Things changed after the 1968 Democratic convention in Chicago. If you’re my age, how can you not remember that one? Ever since then it has been a foregone conclusion that the candidate entering the convention from either party with the most delegates elected in the primaries would receive the party’s nomination to run for president.
That was until the convention occuring right now. Kamala Harris has something in common with 1968 and Hubert Humphrey. She’s the first person from either party since Humphrey to have won the nomination without having entered a primary. The run up to Joe Biden’s 11th hour decision not to seek reelection was a lot more like trauma than drama. Deflated Democrats were instantly elated and rallied behind Harris. Other would be aspirants for the nomination quickly fell in line and this week’s convention has unfolded smoothly if not totally without rancour.

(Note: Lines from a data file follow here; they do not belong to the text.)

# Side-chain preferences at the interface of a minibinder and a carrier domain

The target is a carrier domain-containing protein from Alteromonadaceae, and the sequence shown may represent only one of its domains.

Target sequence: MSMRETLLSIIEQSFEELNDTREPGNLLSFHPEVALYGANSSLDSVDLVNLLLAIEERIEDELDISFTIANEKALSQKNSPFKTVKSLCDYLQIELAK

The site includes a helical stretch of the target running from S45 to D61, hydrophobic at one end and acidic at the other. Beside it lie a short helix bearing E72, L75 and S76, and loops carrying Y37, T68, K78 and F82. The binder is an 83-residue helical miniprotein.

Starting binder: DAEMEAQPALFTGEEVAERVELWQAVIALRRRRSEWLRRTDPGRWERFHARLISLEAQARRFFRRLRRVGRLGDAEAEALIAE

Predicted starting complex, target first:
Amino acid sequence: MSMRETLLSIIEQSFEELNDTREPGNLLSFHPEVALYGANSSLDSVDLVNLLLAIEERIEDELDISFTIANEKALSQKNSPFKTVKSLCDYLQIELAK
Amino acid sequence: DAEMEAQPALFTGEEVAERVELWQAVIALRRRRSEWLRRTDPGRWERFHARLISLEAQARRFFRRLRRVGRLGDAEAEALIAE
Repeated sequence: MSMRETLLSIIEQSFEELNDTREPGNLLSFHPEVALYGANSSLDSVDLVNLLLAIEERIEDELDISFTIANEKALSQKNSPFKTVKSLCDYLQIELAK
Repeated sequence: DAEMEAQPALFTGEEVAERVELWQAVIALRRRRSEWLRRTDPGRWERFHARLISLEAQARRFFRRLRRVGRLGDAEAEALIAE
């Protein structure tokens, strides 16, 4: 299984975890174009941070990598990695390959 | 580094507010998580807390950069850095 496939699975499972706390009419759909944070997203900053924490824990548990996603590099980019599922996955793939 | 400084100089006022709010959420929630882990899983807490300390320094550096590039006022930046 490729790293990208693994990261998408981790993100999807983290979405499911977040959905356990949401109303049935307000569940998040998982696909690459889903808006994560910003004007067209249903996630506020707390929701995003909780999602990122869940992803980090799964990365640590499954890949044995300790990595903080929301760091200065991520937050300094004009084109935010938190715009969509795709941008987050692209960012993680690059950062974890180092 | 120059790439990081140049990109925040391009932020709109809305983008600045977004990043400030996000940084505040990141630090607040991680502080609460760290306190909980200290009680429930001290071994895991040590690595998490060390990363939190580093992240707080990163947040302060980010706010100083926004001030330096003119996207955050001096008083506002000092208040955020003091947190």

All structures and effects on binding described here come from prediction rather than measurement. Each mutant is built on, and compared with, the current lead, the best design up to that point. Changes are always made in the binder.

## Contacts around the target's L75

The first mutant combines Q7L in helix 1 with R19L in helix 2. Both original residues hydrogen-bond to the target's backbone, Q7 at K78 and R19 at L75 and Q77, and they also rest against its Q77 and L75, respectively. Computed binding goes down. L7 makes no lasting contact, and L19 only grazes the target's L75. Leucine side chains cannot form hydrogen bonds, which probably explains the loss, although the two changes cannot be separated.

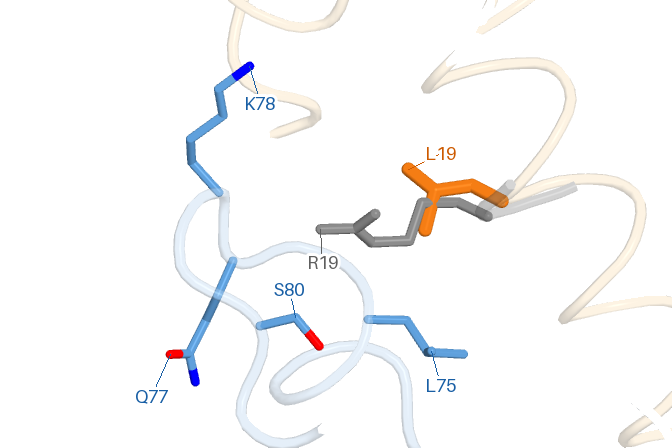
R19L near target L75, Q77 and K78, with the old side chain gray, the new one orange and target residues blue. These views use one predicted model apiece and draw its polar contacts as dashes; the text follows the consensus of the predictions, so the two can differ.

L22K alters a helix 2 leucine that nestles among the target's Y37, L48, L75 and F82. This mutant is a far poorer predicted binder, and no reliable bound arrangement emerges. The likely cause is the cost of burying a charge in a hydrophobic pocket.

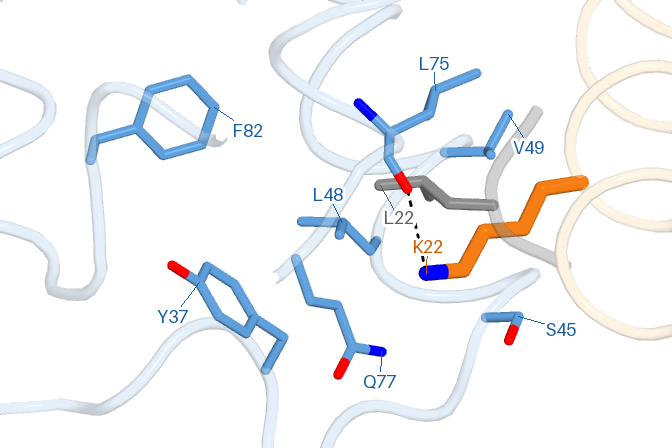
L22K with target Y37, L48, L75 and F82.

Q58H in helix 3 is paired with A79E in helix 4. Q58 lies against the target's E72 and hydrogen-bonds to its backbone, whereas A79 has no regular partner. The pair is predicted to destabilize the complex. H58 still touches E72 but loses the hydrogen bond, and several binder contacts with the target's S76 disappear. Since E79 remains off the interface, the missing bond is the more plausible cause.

In that regard just as Humphrey, was burdened and wounded in the election in November by his support for the United States’ continuing the Vietnam War and lost in the electoral college although barely in the popular vote to Richard Nixon, Harris will have to confront the opposition by a consequential part of her party to United States’ support of Israel for its ongoing actions in Gaza.

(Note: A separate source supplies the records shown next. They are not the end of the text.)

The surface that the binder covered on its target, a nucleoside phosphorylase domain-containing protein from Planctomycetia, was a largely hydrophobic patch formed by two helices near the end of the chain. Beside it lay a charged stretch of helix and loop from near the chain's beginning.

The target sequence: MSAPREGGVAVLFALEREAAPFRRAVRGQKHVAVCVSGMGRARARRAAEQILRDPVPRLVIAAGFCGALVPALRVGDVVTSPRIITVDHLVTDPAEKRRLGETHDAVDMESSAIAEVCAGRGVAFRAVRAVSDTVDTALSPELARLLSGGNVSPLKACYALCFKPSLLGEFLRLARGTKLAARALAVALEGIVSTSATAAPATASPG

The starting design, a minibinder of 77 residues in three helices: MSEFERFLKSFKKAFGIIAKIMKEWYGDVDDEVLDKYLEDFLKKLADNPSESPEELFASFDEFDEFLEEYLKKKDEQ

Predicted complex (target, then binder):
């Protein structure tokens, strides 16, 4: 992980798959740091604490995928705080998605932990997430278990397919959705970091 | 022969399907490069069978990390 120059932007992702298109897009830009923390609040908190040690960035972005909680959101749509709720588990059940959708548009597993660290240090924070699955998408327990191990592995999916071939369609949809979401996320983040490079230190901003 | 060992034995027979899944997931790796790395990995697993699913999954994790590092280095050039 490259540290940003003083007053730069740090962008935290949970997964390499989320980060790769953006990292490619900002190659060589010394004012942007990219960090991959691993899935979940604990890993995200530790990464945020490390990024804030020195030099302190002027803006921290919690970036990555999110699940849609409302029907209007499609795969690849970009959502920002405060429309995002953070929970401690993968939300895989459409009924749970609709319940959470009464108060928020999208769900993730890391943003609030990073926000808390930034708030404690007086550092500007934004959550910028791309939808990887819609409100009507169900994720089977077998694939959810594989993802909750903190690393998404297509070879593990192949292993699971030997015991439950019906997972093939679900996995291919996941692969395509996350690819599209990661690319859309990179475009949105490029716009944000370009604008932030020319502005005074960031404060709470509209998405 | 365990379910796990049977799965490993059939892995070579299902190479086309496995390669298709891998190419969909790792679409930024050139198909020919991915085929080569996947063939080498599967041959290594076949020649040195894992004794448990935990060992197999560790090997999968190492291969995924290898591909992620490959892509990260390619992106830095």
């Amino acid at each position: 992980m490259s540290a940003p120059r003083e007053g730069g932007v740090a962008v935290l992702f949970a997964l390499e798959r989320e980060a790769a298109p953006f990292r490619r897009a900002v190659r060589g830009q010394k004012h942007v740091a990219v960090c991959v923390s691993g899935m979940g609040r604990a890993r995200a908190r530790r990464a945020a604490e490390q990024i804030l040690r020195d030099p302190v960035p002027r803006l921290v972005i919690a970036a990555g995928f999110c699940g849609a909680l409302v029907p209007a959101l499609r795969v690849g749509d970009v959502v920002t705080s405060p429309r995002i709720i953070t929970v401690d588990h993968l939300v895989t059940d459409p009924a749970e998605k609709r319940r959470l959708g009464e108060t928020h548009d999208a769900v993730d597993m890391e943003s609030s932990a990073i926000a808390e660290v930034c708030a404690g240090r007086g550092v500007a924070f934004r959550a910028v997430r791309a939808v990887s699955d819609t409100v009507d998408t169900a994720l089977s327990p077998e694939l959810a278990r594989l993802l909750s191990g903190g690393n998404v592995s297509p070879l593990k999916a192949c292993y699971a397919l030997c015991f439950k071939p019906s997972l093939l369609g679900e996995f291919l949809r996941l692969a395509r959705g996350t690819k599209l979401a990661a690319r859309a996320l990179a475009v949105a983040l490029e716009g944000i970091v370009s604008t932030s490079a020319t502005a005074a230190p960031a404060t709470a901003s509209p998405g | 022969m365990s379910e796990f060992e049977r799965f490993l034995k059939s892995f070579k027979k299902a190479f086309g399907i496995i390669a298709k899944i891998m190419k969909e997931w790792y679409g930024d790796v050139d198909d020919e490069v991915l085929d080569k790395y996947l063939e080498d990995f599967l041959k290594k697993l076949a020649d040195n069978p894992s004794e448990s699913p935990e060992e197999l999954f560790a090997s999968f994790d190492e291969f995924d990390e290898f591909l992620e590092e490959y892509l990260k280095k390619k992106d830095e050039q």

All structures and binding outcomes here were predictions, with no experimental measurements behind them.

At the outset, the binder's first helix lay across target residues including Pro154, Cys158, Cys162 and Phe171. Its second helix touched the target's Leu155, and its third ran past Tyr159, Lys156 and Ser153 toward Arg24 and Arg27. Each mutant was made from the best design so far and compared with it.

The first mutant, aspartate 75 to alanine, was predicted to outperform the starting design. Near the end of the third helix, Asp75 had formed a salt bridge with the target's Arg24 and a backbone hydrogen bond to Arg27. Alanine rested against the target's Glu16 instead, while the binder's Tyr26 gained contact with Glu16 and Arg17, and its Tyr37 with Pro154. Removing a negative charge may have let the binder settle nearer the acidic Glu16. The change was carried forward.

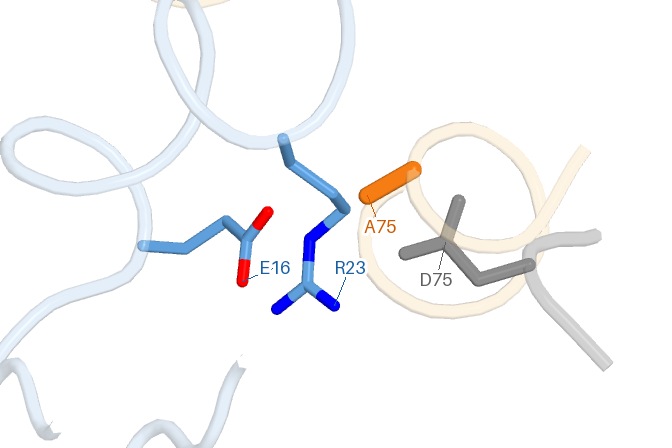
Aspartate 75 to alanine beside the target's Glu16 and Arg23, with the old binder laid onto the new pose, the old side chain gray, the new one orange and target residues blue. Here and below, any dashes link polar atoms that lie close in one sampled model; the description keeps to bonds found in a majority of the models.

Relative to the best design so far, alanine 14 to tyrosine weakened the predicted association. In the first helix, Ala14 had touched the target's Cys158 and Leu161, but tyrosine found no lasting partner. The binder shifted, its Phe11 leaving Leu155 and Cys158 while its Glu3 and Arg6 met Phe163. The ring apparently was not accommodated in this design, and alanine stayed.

Tonight Harris will give “the speech of her life.” But really will it further energize her supporters more than they appear to be energized already? And will the television ratings be any higher than they have been in decades? Anything approaching a viewing audience of 25 million will be considered a success. By comparison last February’s Super Bowl was watched by nearly 115 million Americans.

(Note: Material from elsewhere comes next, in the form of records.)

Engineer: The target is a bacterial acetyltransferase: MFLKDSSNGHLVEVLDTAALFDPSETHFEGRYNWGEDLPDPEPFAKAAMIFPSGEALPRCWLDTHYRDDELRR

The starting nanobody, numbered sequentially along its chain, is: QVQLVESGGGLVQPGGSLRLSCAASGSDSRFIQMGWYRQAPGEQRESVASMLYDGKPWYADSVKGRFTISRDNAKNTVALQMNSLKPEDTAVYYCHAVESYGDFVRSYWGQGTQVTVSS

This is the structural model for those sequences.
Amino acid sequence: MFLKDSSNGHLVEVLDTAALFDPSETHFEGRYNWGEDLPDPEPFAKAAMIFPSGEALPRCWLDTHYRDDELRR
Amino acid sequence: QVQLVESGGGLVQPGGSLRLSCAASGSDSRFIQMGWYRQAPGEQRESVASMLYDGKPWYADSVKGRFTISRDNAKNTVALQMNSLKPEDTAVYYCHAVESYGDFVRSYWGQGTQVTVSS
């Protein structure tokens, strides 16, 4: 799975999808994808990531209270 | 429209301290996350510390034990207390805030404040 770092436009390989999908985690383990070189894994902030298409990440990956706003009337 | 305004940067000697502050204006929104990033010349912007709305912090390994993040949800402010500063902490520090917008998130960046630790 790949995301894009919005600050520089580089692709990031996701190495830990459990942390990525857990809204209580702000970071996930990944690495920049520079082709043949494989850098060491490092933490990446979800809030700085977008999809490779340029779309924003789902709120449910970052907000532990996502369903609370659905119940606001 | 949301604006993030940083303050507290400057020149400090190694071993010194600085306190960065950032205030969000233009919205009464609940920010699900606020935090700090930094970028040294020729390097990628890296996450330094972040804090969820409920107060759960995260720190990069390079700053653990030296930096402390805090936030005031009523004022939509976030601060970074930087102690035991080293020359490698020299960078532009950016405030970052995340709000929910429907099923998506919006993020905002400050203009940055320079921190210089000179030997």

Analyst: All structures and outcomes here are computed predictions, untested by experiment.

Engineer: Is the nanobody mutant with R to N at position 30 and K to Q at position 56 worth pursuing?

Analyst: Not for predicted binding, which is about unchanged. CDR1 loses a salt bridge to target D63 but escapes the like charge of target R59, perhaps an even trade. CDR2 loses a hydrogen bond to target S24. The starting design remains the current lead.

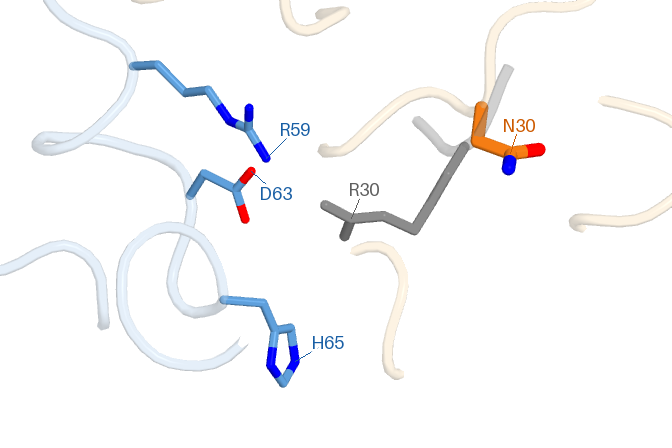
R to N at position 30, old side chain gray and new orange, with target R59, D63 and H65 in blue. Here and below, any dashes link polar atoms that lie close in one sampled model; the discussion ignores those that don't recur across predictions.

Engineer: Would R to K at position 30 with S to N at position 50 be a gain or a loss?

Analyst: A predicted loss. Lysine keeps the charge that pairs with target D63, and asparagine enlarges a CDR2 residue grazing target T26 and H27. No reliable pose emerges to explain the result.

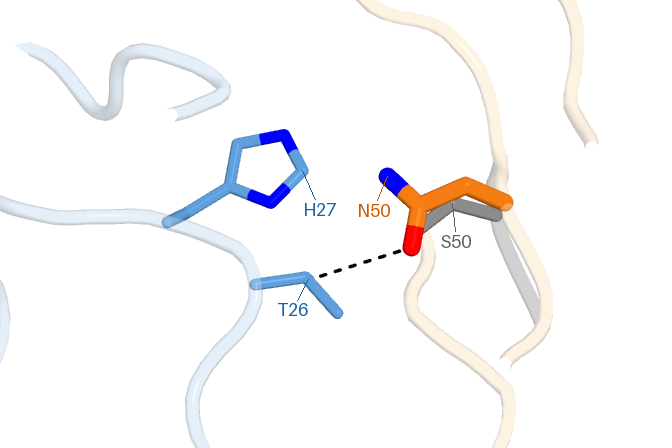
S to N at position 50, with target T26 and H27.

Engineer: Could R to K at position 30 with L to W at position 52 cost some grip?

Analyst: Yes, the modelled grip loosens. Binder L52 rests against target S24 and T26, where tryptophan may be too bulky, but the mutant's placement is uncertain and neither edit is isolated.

National conventions since 1968, aside from being forgone conclusions, have been little more than days long political advertisements and decreased and splintered television coverage of them has reflected that. The legacy networks— ABC, CBS and NBC —now devote minimal broadcast time to them. Cable “news” channels with clearly partisan audiences— right wing Fox, left wing MSNBC and perceived by the right and admittedly others less dogmatic as left leaning CNN and PBS —have filled the space and reflect how even attempting to “be down the middle” is critiqued as “whose side are you own?” by many Americans today.
But fast backward to the past. In my lifetime has there been a more disruptive political convention and worst year for America than 1968? On March 31st President Lyndon Johnson announced he would not seek reelection. Five days following that on April 4th Martin Luther King was assassinated. Robert F. Kennedy was shot two months later on June 5th and in late August when Vice President Hubert Humphrey was nominated as the Democratic presidential candidate pandemonium broke out inside the convention hall as riots raged outside in the streets of Chicago.
I watched that convention at my parents’ home in Pennsylvania with a close college friend. I think the word traumatized by what we witnessed on television may be overdoing it but seeing the network broadcasts cutting back and forth from what was going on inside the hall to what was happening outside in the streets was close to how we felt. I consider it one of the few unfathomable events that have occured in this country in my 77 years.
Mayor Richard Daley’s use of Chicago’s police as a blunt instrument with blunt instruments was sickening. After it ended I asked my parents if I could borrow their car to take my friend home. I’m not sure they realized he lived in Illinois and we weren’t planning to drive there directly. Instead we headed for Canada but with no thought of emigrating.
We just needed a diversion— a way to cool off and absorb our disgust and dismay—and on our cross province journey we attended a Canadian Football League game in Hamilton, stopped in Joni Mitchell’s hometown of Saskatoon and crashed the North American Kentucky Fried Chicken convention in Banff. And yes, Colonel Sanders himself was there and all his franchise owners were dressed in white suits just like him. But even topping all this on our way back eastward across the top of the United States we drove out of our way to watch Evel Knievel launch his Honda motorcycle over 13 Toyotas in Missoula, Montana.
Subsequently, my career at ABC News was full of excitement and opportunities to search for, witness and do stories about things historic but mostly just interesting and I believe coverage of the national conventions was neither. It became an expense the network increasingly realized it could reduce. I was assigned to cover only a couple of them but I was lucky. The first was in 1984 in San Francisco. The other was in 1988 in New Orleans. I ate well.
I should add that in August of 1968, the tumult in the streets of Paris had largely died down. I mean, it was August, right, and every Frenchman goes on vacation in August, even rebelling students, striking workers, and unemployed terrorists.
Thanks for the memories, Peter. I was in Paris (yeah, soixante-huit) that summer and the convention barely registered. There was no TV of course and even if there had been, there was not much coverage of the Chicago convention--the French had a few more important things to think about. In fact, it was a tumultuous year all across Europe but perhaps nowhere as consequential as in the US.